30 賭け付きスポーツ大会

 サーカスの行進が終わり、ようやく目的地についた。


 大戦時代の軍隊であれば、歩兵でも2、3日で到着した距離なのに、この集団は10日以上の時間をかけて到着だ。


 さすがサーカス。もはや、それしか言うことがない。


 そして始まったのは、戦争とは程遠い、スポーツマンシップに溢れる運動会だった。



 青空の下、吹く風は心地いい。


「ザルツブルク王国紛争立会人の名のもと、これよりイェーガー男爵家とゲイル男爵家の戦争を執り行うものとする」


「「「ウオオオーーッ!」」」


 王都からやってきた、紛争立会人とか名乗るじいさんが開会を宣言すると、イェーガー男爵家諸侯軍とゲイル男爵家諸侯軍の兵士(?)たちが、一斉に雄たけびを上げて応える。


 これは何のスポーツ大会だ?

 両陣営合わせて千人近い人数になるが、それが陣営ごとに分かれて固まっている。



 その後は、両軍が布陣しての会戦……なんてものには全くならない。



 両陣営から、1人ずつ騎士が出てきた。


「我はイェーガー男爵家諸侯軍ゲイル・レイゲンボルク騎士爵、いざ尋常にお相手を」


「我はゲイル男爵諸侯軍デュオ・マクスウェル騎士爵、いざ尋常に相手せよ!」


 なんて口上を切った後、1対1の正々堂々の、近接武器での戦いを始める。

 決闘だ。いや、決闘ごっこだろう。



「そこだー」


「やっちまえー!」


「イェーガー男爵家の奴なんて、ぶっ飛ばしちまえー!」


 戦う騎士の周囲では、歓声をあげて応援する連中。

 両陣営の兵士というか……ただの応援団の連中が、好きな事を叫んで声援を送る。



「一体何だ、これは?」


「まさか、ここまでひどいとは私も思っていなかった」


 俺もチビ助も頭が痛い。

 これのどこが戦争だ?




「ヌオオオーッ、やられた―!」


 俺たちが頭を抱えているうちに、1対1の決闘ごっこの決着がついた。


 ただし、やられたと抜かしている騎士だが、全身に金属鎧を着こんでいるので、剣を叩きつけられても、体が切られることはない。


 打撲や打ち身くらいはするだろうが、無傷と言っていい状態だ。


 ただ地面の上に転ばされ、相手の騎士から剣を突き付けられていた。



「この勝負、ここまで。

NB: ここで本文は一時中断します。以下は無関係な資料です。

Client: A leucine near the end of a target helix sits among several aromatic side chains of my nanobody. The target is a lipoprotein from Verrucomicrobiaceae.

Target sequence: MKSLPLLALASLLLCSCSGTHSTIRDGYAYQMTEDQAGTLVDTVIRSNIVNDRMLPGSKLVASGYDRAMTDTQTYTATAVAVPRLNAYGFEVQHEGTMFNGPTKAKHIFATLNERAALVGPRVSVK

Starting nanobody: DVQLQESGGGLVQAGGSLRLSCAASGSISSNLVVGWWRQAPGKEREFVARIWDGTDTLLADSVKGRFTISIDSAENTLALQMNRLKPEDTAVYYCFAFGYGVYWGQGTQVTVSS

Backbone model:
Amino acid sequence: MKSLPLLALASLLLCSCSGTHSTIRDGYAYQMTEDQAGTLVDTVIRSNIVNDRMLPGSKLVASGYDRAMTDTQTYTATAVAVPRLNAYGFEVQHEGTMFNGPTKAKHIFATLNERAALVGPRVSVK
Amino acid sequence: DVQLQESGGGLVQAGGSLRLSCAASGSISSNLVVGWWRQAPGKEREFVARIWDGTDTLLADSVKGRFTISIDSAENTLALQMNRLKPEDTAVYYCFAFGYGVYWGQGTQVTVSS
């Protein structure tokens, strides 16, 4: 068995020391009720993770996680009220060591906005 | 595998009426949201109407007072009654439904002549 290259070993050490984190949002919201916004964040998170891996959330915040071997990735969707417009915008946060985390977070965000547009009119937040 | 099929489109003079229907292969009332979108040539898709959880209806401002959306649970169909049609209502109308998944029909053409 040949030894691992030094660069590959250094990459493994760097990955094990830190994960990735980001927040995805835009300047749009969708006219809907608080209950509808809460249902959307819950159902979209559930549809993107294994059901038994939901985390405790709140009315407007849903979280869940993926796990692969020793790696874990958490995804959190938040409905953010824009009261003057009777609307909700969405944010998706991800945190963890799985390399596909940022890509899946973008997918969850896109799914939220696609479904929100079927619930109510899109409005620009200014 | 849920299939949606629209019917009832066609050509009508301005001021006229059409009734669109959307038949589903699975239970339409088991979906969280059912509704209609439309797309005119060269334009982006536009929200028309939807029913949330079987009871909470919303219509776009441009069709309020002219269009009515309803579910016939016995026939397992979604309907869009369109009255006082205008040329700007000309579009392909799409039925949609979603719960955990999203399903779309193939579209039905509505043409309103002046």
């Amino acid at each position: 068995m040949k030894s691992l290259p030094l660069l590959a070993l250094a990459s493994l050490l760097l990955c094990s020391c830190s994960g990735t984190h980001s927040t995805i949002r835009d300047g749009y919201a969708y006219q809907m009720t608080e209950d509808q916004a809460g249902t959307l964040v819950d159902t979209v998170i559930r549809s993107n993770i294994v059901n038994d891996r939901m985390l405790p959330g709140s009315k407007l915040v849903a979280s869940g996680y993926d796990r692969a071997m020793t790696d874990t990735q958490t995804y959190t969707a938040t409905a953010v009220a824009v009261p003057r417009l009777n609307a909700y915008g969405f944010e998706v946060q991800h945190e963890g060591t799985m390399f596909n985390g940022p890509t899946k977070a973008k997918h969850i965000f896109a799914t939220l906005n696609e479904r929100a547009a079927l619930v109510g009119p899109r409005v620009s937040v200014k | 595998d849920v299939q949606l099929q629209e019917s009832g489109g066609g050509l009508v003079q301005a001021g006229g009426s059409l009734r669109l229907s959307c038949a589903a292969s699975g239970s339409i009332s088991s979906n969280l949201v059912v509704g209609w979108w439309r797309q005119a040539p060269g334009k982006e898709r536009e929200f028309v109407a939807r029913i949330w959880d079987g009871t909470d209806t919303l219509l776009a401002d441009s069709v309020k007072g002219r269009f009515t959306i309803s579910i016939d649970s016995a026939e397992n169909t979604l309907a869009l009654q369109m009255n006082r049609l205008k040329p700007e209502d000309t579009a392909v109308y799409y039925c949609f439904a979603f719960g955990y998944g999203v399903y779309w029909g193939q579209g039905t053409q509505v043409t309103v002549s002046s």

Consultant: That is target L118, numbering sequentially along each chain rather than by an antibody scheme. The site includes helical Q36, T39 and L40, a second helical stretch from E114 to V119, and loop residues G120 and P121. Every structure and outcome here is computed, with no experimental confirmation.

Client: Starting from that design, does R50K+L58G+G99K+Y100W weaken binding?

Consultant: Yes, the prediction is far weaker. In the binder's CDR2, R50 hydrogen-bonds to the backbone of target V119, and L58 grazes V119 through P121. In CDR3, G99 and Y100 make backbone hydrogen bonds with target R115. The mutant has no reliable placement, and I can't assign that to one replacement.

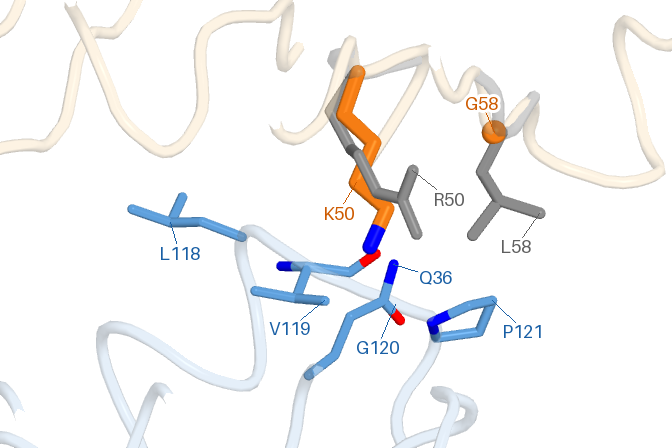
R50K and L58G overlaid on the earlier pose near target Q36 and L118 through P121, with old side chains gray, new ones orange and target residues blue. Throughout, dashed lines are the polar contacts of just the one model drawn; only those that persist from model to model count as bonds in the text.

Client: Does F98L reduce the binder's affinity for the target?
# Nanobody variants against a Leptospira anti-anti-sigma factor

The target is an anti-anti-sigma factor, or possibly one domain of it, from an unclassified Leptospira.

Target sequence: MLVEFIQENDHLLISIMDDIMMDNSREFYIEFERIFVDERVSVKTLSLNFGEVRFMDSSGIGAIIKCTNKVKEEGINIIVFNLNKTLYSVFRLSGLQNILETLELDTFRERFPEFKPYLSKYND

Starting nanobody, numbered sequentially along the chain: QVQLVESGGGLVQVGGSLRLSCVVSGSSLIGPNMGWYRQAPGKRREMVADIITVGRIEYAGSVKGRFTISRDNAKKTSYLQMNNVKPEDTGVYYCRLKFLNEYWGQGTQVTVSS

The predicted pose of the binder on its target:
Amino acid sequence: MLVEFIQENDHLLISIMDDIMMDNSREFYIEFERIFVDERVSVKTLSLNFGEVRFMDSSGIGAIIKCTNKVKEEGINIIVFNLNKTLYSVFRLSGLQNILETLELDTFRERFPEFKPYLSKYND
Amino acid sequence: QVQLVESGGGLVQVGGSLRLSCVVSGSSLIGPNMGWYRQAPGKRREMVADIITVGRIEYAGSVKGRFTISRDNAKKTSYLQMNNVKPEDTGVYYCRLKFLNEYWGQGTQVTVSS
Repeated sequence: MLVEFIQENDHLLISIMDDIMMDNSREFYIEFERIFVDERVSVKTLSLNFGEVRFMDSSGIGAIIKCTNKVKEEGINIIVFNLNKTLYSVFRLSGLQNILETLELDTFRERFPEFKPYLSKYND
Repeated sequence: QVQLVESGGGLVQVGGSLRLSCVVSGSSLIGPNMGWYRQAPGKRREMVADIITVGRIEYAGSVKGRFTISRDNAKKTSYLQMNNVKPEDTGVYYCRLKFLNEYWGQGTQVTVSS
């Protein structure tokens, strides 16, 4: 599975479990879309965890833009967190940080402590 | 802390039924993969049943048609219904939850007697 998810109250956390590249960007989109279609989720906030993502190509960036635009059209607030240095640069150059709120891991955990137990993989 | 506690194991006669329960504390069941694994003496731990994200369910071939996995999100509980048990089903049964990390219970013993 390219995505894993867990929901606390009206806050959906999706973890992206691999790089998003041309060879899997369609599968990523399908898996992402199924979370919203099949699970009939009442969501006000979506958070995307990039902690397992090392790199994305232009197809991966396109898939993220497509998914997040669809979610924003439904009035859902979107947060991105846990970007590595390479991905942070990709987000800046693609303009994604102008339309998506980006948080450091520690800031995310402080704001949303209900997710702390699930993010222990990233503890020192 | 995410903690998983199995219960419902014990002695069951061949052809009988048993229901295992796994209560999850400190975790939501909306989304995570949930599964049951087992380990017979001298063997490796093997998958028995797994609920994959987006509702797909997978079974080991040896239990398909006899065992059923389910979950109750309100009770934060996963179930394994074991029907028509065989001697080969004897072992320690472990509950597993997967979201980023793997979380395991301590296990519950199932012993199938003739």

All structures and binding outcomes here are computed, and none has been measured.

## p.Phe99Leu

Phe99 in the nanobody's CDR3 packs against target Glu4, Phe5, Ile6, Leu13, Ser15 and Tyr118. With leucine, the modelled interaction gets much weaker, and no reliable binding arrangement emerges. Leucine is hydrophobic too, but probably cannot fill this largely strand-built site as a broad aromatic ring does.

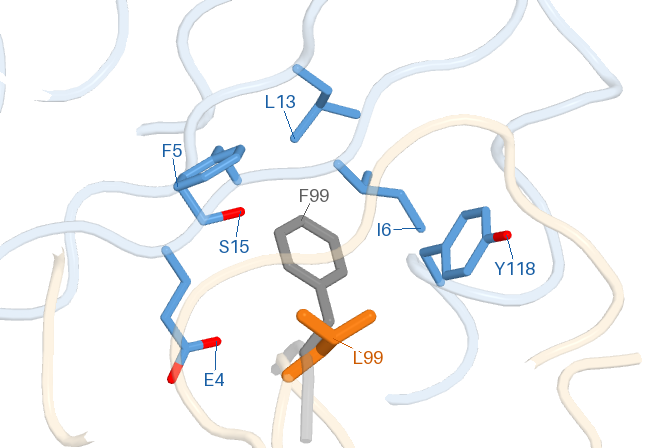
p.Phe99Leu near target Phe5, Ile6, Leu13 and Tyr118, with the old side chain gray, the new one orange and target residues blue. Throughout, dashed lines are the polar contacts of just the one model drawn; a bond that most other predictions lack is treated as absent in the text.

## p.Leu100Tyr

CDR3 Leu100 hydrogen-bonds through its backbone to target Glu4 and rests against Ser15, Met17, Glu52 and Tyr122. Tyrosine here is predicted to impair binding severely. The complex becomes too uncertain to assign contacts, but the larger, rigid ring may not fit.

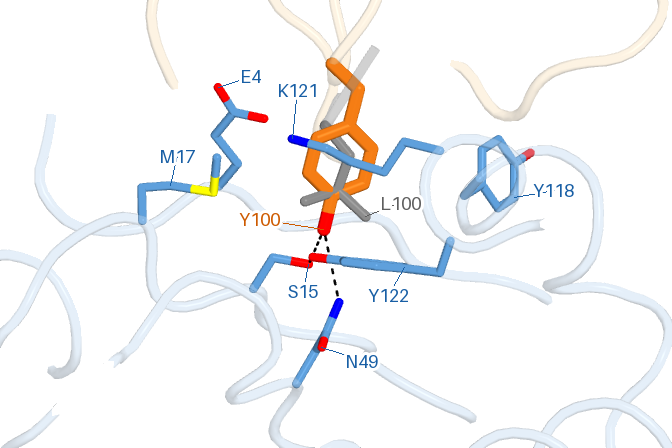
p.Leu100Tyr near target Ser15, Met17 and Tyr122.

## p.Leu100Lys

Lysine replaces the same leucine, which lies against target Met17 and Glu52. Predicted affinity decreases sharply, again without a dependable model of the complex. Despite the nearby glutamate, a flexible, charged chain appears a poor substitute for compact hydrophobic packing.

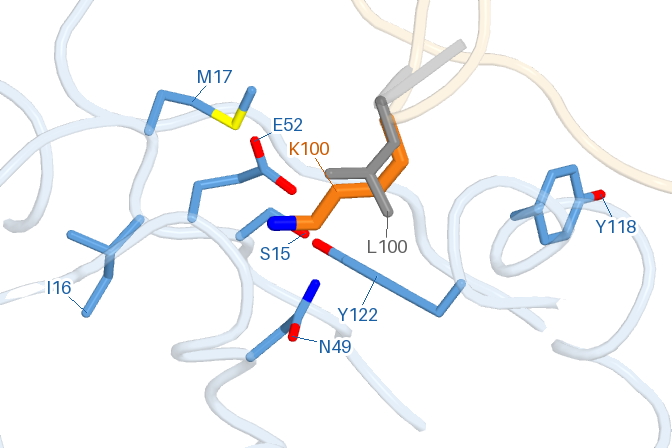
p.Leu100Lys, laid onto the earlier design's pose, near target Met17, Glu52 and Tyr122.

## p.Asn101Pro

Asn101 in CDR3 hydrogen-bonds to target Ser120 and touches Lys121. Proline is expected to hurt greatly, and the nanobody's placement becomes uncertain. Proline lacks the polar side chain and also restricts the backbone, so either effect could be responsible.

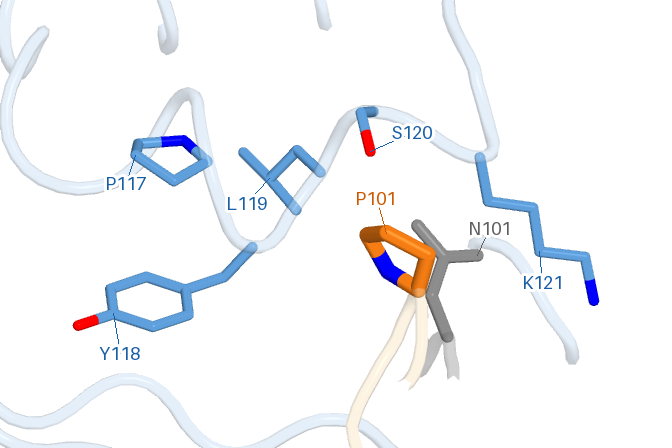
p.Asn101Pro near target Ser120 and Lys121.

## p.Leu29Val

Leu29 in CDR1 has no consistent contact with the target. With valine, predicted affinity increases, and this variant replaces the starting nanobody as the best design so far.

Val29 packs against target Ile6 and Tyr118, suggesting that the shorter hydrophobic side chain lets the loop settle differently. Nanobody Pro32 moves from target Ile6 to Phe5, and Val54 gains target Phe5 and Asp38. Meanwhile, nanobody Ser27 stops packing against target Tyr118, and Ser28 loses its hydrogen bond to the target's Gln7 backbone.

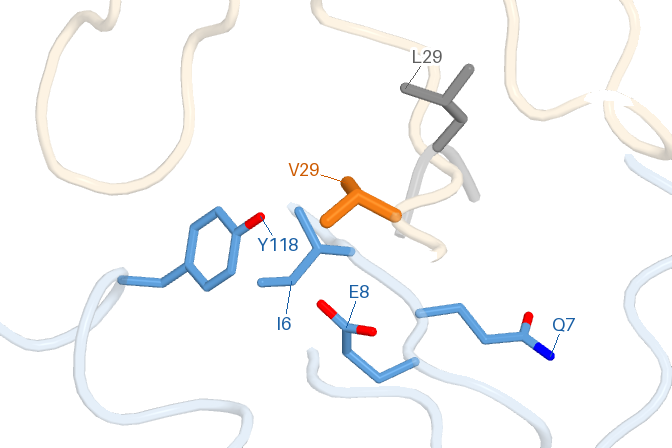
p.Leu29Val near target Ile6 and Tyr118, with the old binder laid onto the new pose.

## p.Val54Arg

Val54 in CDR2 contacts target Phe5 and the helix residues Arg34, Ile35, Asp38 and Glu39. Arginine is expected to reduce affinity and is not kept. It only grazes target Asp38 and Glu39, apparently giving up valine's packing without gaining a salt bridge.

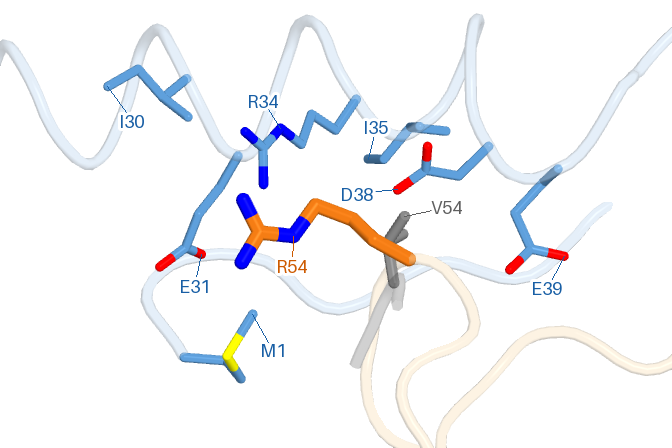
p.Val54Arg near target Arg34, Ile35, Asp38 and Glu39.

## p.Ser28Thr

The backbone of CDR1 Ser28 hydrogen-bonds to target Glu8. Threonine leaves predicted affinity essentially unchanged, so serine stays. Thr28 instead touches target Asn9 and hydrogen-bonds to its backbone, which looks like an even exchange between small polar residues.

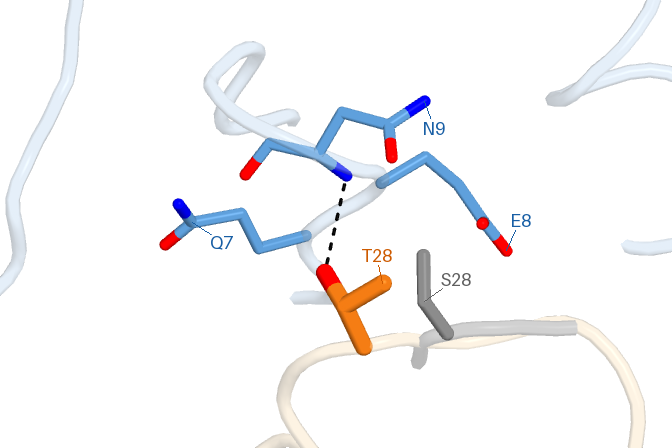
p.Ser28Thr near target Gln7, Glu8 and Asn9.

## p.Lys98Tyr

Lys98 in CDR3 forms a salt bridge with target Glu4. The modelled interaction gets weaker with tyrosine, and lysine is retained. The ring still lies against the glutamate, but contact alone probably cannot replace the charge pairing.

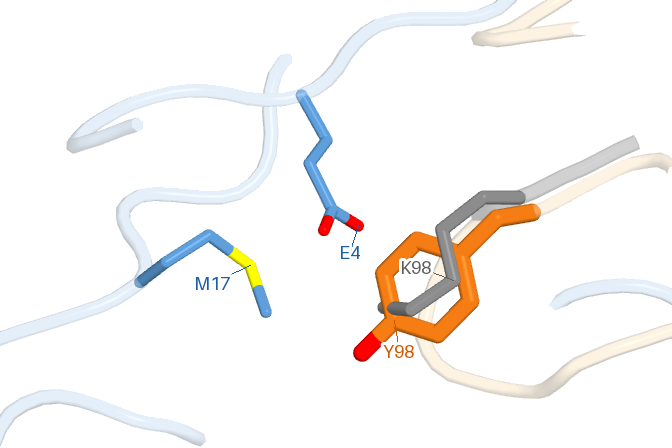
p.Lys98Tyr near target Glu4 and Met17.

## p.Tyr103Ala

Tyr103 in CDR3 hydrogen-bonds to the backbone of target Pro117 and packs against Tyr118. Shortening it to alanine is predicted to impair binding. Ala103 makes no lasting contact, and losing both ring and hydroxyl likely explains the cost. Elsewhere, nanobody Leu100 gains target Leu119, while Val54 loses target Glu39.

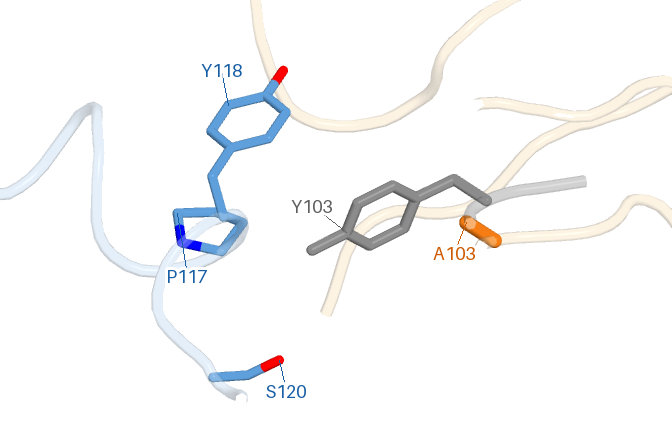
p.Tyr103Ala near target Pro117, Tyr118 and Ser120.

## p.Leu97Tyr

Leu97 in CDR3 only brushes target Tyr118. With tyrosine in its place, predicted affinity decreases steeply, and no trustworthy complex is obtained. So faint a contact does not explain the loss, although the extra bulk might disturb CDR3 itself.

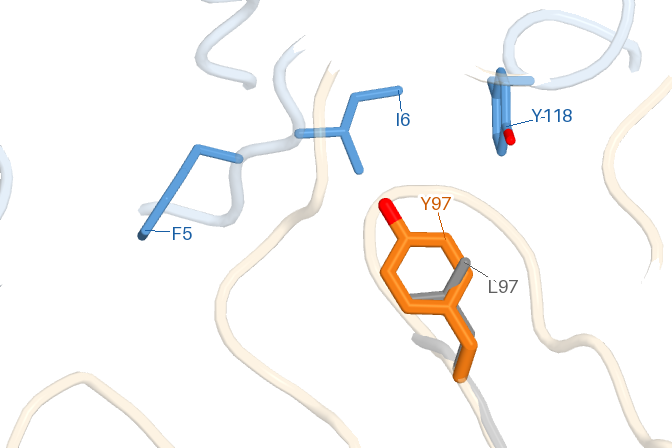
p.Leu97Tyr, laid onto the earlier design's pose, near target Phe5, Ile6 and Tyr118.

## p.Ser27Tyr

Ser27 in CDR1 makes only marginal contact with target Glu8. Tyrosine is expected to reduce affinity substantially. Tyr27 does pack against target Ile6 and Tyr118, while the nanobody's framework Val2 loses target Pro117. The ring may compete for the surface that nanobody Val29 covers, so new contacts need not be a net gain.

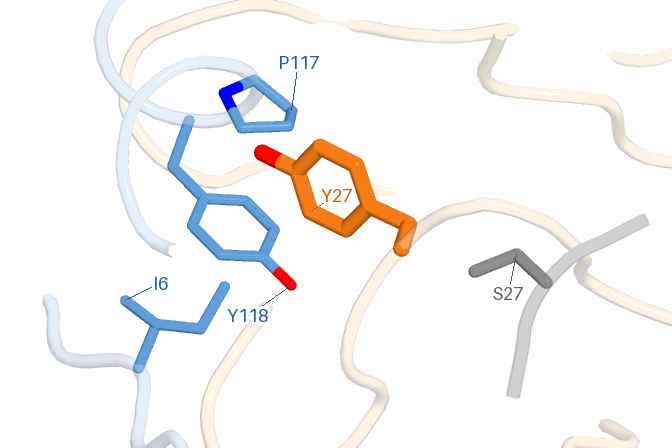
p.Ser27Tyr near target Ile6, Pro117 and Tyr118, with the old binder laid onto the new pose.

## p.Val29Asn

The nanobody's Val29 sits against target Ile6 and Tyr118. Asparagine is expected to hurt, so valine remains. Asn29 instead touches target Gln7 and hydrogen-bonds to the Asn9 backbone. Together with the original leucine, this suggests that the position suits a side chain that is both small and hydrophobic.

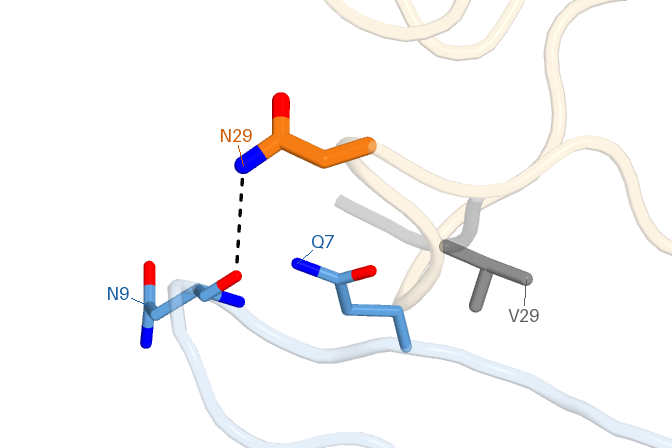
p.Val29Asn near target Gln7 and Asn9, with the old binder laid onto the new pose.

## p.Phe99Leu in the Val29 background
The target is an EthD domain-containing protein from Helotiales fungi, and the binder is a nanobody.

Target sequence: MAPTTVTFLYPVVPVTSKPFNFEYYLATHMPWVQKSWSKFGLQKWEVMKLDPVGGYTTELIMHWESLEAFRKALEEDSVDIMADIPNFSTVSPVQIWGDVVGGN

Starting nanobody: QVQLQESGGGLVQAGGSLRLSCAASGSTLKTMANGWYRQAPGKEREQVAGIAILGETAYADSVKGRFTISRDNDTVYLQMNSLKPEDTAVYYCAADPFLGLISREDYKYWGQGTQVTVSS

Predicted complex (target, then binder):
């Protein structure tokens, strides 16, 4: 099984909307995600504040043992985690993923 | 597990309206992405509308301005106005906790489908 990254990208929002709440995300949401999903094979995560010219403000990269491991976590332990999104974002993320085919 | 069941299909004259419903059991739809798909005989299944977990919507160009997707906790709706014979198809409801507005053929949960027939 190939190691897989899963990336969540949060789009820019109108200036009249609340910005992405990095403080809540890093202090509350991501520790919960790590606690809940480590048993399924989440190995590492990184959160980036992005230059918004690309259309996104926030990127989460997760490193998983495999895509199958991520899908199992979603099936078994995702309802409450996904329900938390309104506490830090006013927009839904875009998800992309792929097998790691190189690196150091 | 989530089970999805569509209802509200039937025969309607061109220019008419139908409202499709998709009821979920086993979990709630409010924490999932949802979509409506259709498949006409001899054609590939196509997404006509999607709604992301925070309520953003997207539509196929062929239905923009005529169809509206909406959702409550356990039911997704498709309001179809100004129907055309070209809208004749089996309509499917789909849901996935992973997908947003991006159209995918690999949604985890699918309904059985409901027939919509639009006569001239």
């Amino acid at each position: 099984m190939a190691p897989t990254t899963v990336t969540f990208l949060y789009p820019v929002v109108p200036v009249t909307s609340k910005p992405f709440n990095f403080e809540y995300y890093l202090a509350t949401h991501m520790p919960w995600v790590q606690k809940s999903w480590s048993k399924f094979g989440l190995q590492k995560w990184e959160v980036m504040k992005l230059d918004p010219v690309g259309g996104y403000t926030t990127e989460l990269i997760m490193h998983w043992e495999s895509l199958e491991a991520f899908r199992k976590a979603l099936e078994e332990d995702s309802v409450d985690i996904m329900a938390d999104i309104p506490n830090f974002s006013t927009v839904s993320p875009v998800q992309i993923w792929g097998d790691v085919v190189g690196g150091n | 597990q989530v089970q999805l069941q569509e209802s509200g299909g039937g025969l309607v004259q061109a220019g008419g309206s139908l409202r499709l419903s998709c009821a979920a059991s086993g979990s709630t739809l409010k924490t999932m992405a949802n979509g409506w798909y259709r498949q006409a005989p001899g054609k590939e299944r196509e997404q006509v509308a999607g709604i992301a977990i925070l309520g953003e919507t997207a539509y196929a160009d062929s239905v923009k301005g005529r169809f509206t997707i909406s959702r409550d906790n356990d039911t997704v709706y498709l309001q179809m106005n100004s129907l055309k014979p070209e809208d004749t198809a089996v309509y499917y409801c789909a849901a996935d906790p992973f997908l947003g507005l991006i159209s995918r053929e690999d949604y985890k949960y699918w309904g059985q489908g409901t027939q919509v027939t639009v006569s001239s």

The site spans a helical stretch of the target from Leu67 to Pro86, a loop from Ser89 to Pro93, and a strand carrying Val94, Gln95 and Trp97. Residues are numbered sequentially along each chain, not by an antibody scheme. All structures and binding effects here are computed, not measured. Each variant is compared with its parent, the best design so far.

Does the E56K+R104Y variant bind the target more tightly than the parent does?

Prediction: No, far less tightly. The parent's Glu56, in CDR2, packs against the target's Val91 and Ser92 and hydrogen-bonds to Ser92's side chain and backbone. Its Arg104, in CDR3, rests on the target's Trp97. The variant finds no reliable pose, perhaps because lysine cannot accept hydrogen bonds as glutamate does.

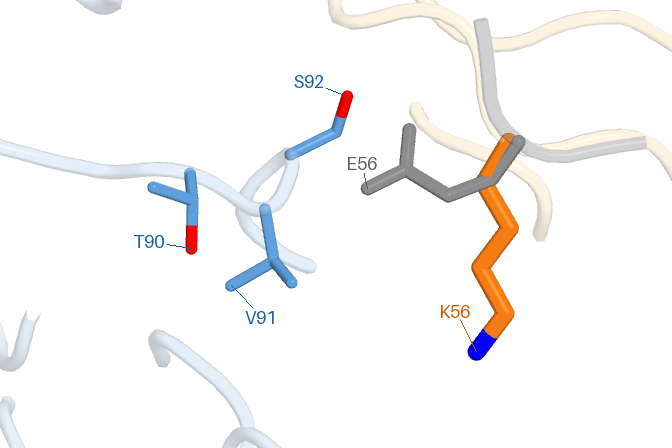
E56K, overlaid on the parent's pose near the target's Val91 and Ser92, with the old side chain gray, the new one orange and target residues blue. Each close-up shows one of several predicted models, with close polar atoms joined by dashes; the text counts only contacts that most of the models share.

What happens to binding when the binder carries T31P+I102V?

勝者イェーガー男爵家諸侯軍レイゲンボルク騎士爵!」


「「「ウオオオーッ!」」」


 審判を務めている立会人のじい様がそんなことを言うと、観客たちが歓声をあげた。



「者ども、ひっ捕らえよ!」


「オオオーッ!」


 そして負けた騎士は、徴兵された農民兵たちによって、縄でグルグル巻きの簀巻きにされ、捕らわれてしまった。



「マクスウェル騎士爵、貴殿は戦争捕虜として当家で預かる。身代金に関しては、後日相談しようか」


「クウッ、我が領の借金が、またしても増えてしまう!」


 どうやら負けた騎士は戦争捕虜扱いとなり、身柄開放のためには、身代金の支払いが必要になるらしい。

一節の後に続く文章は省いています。